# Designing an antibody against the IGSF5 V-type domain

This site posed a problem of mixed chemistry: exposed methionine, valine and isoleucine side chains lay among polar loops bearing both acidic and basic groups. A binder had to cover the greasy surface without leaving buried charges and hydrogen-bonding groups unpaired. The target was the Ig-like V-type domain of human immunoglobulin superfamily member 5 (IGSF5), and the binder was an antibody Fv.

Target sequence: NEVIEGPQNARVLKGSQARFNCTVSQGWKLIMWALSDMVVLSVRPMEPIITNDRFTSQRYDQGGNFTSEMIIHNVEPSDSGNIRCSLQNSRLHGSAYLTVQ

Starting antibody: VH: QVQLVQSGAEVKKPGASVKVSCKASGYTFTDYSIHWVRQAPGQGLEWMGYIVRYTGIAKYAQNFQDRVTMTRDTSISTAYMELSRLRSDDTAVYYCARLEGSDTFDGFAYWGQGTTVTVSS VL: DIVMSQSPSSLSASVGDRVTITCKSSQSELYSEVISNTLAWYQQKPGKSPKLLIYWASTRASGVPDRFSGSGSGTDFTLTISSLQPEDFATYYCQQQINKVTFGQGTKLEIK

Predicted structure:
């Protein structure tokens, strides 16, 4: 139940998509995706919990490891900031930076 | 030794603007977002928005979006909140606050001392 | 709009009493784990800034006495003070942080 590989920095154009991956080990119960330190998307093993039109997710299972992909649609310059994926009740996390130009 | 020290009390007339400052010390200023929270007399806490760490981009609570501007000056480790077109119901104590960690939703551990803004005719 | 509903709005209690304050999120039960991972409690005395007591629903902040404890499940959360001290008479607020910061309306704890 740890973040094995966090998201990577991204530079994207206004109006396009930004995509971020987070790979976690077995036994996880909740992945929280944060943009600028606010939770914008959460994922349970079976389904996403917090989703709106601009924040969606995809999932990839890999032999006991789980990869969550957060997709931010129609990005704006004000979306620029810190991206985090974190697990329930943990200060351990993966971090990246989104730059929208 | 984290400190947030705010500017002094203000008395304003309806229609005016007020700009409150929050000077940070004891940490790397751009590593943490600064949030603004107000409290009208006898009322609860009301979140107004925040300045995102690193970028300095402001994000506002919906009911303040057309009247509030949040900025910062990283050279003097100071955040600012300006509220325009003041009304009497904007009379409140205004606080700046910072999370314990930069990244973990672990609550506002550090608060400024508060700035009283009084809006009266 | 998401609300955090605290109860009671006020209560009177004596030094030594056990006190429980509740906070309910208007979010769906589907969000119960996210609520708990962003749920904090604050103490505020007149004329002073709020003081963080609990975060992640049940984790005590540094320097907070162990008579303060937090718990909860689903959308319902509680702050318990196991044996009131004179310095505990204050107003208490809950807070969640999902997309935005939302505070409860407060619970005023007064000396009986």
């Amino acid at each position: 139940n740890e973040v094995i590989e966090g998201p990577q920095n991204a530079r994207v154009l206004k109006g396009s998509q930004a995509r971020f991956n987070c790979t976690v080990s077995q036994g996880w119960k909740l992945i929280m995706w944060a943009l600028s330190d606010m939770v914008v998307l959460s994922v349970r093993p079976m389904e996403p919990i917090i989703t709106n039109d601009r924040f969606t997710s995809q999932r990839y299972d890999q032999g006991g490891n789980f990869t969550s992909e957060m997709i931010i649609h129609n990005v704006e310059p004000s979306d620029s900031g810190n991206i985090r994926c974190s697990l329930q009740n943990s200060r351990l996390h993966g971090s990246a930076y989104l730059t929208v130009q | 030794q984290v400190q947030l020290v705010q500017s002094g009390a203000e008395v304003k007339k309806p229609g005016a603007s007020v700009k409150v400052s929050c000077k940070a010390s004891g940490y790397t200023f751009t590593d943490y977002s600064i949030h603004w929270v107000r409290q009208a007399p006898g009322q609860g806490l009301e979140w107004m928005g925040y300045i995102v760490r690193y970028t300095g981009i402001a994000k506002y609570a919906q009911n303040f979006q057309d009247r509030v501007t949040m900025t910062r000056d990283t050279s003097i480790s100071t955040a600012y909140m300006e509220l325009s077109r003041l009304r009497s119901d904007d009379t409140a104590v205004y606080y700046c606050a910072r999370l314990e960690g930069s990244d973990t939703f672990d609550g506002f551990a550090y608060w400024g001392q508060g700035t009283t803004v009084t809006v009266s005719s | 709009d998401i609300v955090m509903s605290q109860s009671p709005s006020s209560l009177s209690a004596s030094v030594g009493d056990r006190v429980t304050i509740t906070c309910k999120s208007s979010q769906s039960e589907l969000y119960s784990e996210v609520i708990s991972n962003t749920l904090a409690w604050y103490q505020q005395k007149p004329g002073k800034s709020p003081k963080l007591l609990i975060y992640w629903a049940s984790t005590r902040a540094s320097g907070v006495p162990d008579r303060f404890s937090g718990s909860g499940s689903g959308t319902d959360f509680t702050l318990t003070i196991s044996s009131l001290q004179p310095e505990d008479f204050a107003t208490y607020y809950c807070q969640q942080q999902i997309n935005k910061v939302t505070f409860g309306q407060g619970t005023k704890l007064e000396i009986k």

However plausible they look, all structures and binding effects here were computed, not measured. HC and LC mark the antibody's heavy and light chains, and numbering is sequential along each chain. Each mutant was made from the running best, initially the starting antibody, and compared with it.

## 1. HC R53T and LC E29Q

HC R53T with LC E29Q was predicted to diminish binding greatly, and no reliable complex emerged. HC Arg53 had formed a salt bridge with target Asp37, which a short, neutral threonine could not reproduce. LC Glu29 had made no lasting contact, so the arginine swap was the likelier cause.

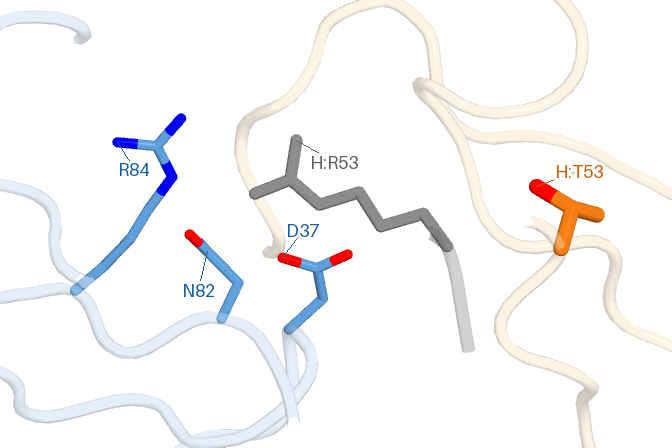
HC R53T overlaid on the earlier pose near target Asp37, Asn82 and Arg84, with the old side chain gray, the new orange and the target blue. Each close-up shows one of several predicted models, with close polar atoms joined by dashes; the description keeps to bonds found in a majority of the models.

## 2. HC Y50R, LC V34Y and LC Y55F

**Exercise aim:**
Should there be pictures in the data, leave them out and return the rest exactly.

**Response:**
# Designing an antibody against the IGSF5 V-type domain

This site posed a problem of mixed chemistry: exposed methionine, valine and isoleucine side chains lay among polar loops bearing both acidic and basic groups. A binder had to cover the greasy surface without leaving buried charges and hydrogen-bonding groups unpaired. The target was the Ig-like V-type domain of human immunoglobulin superfamily member 5 (IGSF5), and the binder was an antibody Fv.

Target sequence: NEVIEGPQNARVLKGSQARFNCTVSQGWKLIMWALSDMVVLSVRPMEPIITNDRFTSQRYDQGGNFTSEMIIHNVEPSDSGNIRCSLQNSRLHGSAYLTVQ

Starting antibody: VH: QVQLVQSGAEVKKPGASVKVSCKASGYTFTDYSIHWVRQAPGQGLEWMGYIVRYTGIAKYAQNFQDRVTMTRDTSISTAYMELSRLRSDDTAVYYCARLEGSDTFDGFAYWGQGTTVTVSS VL: DIVMSQSPSSLSASVGDRVTITCKSSQSELYSEVISNTLAWYQQKPGKSPKLLIYWASTRASGVPDRFSGSGSGTDFTLTISSLQPEDFATYYCQQQINKVTFGQGTKLEIK

Predicted structure:
């Protein structure tokens, strides 16, 4: 139940998509995706919990490891900031930076 | 030794603007977002928005979006909140606050001392 | 709009009493784990800034006495003070942080 590989920095154009991956080990119960330190998307093993039109997710299972992909649609310059994926009740996390130009 | 020290009390007339400052010390200023929270007399806490760490981009609570501007000056480790077109119901104590960690939703551990803004005719 | 509903709005209690304050999120039960991972409690005395007591629903902040404890499940959360001290008479607020910061309306704890 740890973040094995966090998201990577991204530079994207206004109006396009930004995509971020987070790979976690077995036994996880909740992945929280944060943009600028606010939770914008959460994922349970079976389904996403917090989703709106601009924040969606995809999932990839890999032999006991789980990869969550957060997709931010129609990005704006004000979306620029810190991206985090974190697990329930943990200060351990993966971090990246989104730059929208 | 984290400190947030705010500017002094203000008395304003309806229609005016007020700009409150929050000077940070004891940490790397751009590593943490600064949030603004107000409290009208006898009322609860009301979140107004925040300045995102690193970028300095402001994000506002919906009911303040057309009247509030949040900025910062990283050279003097100071955040600012300006509220325009003041009304009497904007009379409140205004606080700046910072999370314990930069990244973990672990609550506002550090608060400024508060700035009283009084809006009266 | 998401609300955090605290109860009671006020209560009177004596030094030594056990006190429980509740906070309910208007979010769906589907969000119960996210609520708990962003749920904090604050103490505020007149004329002073709020003081963080609990975060992640049940984790005590540094320097907070162990008579303060937090718990909860689903959308319902509680702050318990196991044996009131004179310095505990204050107003208490809950807070969640999902997309935005939302505070409860407060619970005023007064000396009986």
């Amino acid at each position: 139940n740890e973040v094995i590989e966090g998201p990577q920095n991204a530079r994207v154009l206004k109006g396009s998509q930004a995509r971020f991956n987070c790979t976690v080990s077995q036994g996880w119960k909740l992945i929280m995706w944060a943009l600028s330190d606010m939770v914008v998307l959460s994922v349970r093993p079976m389904e996403p919990i917090i989703t709106n039109d601009r924040f969606t997710s995809q999932r990839y299972d890999q032999g006991g490891n789980f990869t969550s992909e957060m997709i931010i649609h129609n990005v704006e310059p004000s979306d620029s900031g810190n991206i985090r994926c974190s697990l329930q009740n943990s200060r351990l996390h993966g971090s990246a930076y989104l730059t929208v130009q | 030794q984290v400190q947030l020290v705010q500017s002094g009390a203000e008395v304003k007339k309806p229609g005016a603007s007020v700009k409150v400052s929050c000077k940070a010390s004891g940490y790397t200023f751009t590593d943490y977002s600064i949030h603004w929270v107000r409290q009208a007399p006898g009322q609860g806490l009301e979140w107004m928005g925040y300045i995102v760490r690193y970028t300095g981009i402001a994000k506002y609570a919906q009911n303040f979006q057309d009247r509030v501007t949040m900025t910062r000056d990283t050279s003097i480790s100071t955040a600012y909140m300006e509220l325009s077109r003041l009304r009497s119901d904007d009379t409140a104590v205004y606080y700046c606050a910072r999370l314990e960690g930069s990244d973990t939703f672990d609550g506002f551990a550090y608060w400024g001392q508060g700035t009283t803004v009084t809006v009266s005719s | 709009d998401i609300v955090m509903s605290q109860s009671p709005s006020s209560l009177s209690a004596s030094v030594g009493d056990r006190v429980t304050i509740t906070c309910k999120s208007s979010q769906s039960e589907l969000y119960s784990e996210v609520i708990s991972n962003t749920l904090a409690w604050y103490q505020q005395k007149p004329g002073k800034s709020p003081k963080l007591l609990i975060y992640w629903a049940s984790t005590r902040a540094s320097g907070v006495p162990d008579r303060f404890s937090g718990s909860g499940s689903g959308t319902d959360f509680t702050l318990t003070i196991s044996s009131l001290q004179p310095e505990d008479f204050a107003t208490y607020y809950c807070q969640q942080q999902i997309n935005k910061v939302t505070f409860g309306q407060g619970t005023k704890l007064e000396i009986k």

However plausible they look, all structures and binding effects here were computed, not measured. HC and LC mark the antibody's heavy and light chains, and numbering is sequential along each chain. Each mutant was made from the running best, initially the starting antibody, and compared with it.

## 1. HC R53T and LC E29Q

HC R53T with LC E29Q was predicted to diminish binding greatly, and no reliable complex emerged. HC Arg53 had formed a salt bridge with target Asp37, which a short, neutral threonine could not reproduce. LC Glu29 had made no lasting contact, so the arginine swap was the likelier cause.

HC R53T overlaid on the earlier pose near target Asp37, Asn82 and Arg84, with the old side chain gray, the new orange and the target blue. Each close-up shows one of several predicted models, with close polar atoms joined by dashes; the description keeps to bonds found in a majority of the models.

## 2. HC Y50R, LC V34Y and LC Y55F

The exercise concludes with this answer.